Look forward to continue this discussion (and to your book as well Zach
October 2, 2009 at 09:25
Vlad,
Exactly! In 6lowapp we are developing the protocol for the embedded web that works for the most constrained devices and networks (e.g. 6lowpan). I believe the base REST features of that make the web work are important. This protocol should definitely be really straight-forward to proxy with HTTP.
XMPP should definitely be useable over the new 6lowapp protocol. The idea is to support standard content-types and -encodings. You could compress the XMPP with EXI.
You should definitely join the 6lowapp@ietf.org mailing list and get involved.
Cheers,
Zach
October 21, 2009 at 20:58
Is there no hope for stock HTTP w/ EXI payloads?

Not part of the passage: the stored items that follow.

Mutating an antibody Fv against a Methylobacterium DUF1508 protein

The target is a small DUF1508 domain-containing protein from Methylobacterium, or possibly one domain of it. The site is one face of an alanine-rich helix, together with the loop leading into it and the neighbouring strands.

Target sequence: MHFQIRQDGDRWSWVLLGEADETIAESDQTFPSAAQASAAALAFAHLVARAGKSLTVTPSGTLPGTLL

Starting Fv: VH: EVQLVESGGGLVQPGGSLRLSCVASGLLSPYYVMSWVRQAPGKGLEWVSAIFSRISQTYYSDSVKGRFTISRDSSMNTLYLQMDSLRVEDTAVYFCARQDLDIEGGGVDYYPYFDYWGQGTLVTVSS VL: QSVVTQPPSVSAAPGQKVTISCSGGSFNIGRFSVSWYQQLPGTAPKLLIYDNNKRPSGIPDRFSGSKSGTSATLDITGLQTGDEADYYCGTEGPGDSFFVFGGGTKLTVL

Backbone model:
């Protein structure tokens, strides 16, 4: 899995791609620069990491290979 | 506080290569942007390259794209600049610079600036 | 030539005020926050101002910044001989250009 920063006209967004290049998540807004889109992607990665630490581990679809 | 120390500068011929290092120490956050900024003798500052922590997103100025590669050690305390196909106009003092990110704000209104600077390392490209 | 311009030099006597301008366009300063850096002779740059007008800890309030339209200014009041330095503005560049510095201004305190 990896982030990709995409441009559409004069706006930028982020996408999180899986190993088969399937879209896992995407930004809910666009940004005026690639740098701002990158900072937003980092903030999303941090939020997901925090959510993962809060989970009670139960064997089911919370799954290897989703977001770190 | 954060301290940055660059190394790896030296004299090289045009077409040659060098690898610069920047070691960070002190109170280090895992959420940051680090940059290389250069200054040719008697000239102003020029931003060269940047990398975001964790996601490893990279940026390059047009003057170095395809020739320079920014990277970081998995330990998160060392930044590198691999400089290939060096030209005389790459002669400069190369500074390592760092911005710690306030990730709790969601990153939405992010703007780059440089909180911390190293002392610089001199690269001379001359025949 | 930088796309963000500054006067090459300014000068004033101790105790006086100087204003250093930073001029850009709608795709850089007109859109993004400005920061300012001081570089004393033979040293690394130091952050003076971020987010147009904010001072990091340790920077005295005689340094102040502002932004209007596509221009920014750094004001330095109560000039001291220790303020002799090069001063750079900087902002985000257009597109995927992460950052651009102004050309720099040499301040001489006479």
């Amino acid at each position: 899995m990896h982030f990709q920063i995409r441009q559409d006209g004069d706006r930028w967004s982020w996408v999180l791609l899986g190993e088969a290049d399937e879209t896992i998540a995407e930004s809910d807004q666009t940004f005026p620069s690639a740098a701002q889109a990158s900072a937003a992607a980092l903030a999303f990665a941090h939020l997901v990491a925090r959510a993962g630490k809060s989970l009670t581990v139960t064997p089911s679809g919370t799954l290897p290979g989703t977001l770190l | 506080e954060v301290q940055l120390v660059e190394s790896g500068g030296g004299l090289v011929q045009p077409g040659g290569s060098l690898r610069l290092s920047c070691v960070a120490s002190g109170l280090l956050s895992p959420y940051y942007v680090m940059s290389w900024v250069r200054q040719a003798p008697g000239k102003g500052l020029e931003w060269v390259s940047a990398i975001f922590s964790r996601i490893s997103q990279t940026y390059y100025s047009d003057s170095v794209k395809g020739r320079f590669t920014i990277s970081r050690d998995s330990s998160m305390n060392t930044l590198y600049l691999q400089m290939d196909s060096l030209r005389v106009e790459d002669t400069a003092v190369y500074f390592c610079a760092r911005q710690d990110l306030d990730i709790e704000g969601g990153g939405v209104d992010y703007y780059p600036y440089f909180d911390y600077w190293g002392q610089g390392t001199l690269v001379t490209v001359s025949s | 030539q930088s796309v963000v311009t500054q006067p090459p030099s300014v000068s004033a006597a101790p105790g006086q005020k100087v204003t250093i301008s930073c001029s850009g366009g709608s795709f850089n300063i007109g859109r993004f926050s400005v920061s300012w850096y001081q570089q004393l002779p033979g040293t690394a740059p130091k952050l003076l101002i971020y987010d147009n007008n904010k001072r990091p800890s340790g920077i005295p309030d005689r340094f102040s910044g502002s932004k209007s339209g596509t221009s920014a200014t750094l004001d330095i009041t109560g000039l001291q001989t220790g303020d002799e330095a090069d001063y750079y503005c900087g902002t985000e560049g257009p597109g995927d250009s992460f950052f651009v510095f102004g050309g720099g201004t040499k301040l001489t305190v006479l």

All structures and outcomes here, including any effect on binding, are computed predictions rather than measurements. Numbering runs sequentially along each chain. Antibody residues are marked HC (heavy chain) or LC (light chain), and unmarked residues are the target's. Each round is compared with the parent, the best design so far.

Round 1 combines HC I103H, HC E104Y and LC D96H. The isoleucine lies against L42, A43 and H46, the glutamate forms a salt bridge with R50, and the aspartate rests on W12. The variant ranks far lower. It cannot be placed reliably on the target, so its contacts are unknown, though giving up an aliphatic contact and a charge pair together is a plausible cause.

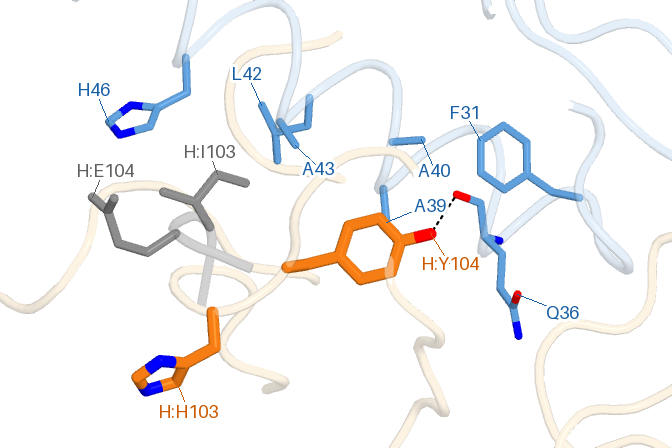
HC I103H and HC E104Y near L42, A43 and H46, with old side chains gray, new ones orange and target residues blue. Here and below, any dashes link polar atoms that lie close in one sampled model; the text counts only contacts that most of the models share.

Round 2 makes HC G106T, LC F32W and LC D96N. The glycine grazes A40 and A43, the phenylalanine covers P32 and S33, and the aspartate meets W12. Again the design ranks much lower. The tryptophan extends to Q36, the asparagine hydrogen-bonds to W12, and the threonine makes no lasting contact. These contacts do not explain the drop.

Also, the XMPP crowd started an EXI encoded XEP. That was put on hold till EXI settled. I believe that time has come. EXI encoded XMPP would offer a powerful option here. Rich messaging pattens (pub/sub, rpc, etc), device aggregated health/state as presence. One concern is persistent connections and TCP.
October 22, 2009 at 09:34
Sounds interesting. EXI payloads in general, and for that matter ASN.1 payloads, BXML payloads, FI payloads etc. will all be useful with 6LowApp. A version of XMPP in EXI encoding would surely be useful as well. Although I find that to be an orthogonal problem to the application protocol itself. I am not convinced that it is feasible or even smart to try and apply HTTP to the embedded space. We already have full OASIS standards for device discovery and access using HTTP – and this is far away from where we need to get to – nor has the industry been able to apply it to the most constrained nodes and networks.
A draft about EXI encoded XEP and what requirements that requires from application and transport protocols would be useful!